The cobas HPV Test detects DNA from 14 high-risk HPV types using a sample of cervical cells. The test specifically identifies HPV 16 and 18, while detecting 12 other types of high-risk HPVs at the same time.
Based on results of the cobas HPV Test, women who test positive for HPV 16 or 18 should have a colposcopy, and women testing positive for at least one of the 12 other high-risk HPV types should have a Pap test to determine the need for a colposcopy.
Other information should be used by health care professionals in conjunction with the cobas HPV Test results, including the patient’s screening history and risk factors, as well as current professional guidelines.
The Cobas HPV Test’s safety and effectiveness were evaluated in a study of more than 40,000 women 25 years and older undergoing routine cervical exams.

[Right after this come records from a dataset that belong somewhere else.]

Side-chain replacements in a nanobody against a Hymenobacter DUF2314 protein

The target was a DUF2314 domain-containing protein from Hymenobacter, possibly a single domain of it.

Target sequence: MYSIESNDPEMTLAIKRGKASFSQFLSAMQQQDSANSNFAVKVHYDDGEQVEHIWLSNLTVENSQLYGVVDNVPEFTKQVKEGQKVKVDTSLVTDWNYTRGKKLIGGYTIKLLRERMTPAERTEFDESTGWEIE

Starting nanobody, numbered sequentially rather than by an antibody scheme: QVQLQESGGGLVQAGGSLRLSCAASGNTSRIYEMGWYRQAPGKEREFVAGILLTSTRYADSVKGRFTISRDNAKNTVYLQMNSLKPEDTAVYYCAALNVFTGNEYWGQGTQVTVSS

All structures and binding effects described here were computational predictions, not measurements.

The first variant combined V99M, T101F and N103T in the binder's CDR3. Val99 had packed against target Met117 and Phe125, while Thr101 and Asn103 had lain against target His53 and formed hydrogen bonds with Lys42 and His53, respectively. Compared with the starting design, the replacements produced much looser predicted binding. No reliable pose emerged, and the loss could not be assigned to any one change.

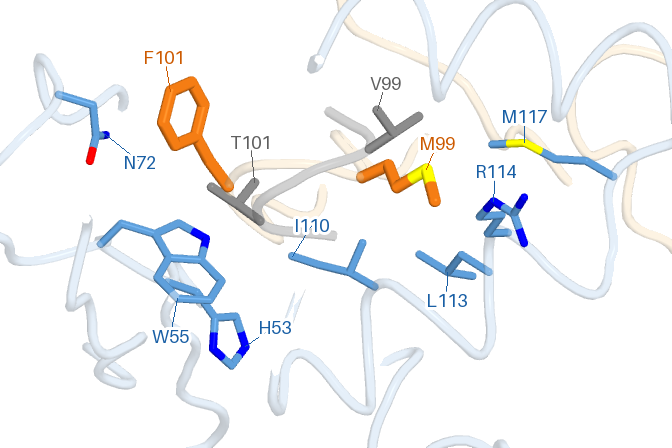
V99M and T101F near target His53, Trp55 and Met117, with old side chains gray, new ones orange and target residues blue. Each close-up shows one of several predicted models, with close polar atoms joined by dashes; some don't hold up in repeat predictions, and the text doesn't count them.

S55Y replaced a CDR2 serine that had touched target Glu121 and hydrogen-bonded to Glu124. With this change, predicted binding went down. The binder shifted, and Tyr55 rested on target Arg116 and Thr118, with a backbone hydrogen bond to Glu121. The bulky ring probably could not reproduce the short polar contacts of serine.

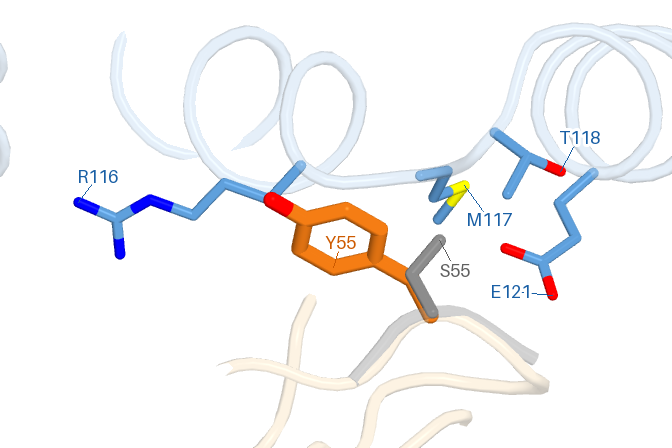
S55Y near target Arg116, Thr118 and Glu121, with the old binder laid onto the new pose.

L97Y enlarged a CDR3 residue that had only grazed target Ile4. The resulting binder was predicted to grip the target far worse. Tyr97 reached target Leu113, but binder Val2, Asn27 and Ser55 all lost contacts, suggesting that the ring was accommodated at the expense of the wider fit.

The women had either a positive Pap test or cervical cells screening positive for HPV or negative test results. All underwent a colposcopy and cervical tissue biopsy. The biopsy results were compared to the Pap and cobas HPV Test results. Results from this study indicated that the cobas HPV Test was safe and effective for use as a primary screening tool for cervical cancer.
The cobas HPV Test is manufactured by Roche Molecular Systems Inc., based in Pleasanton, Calif.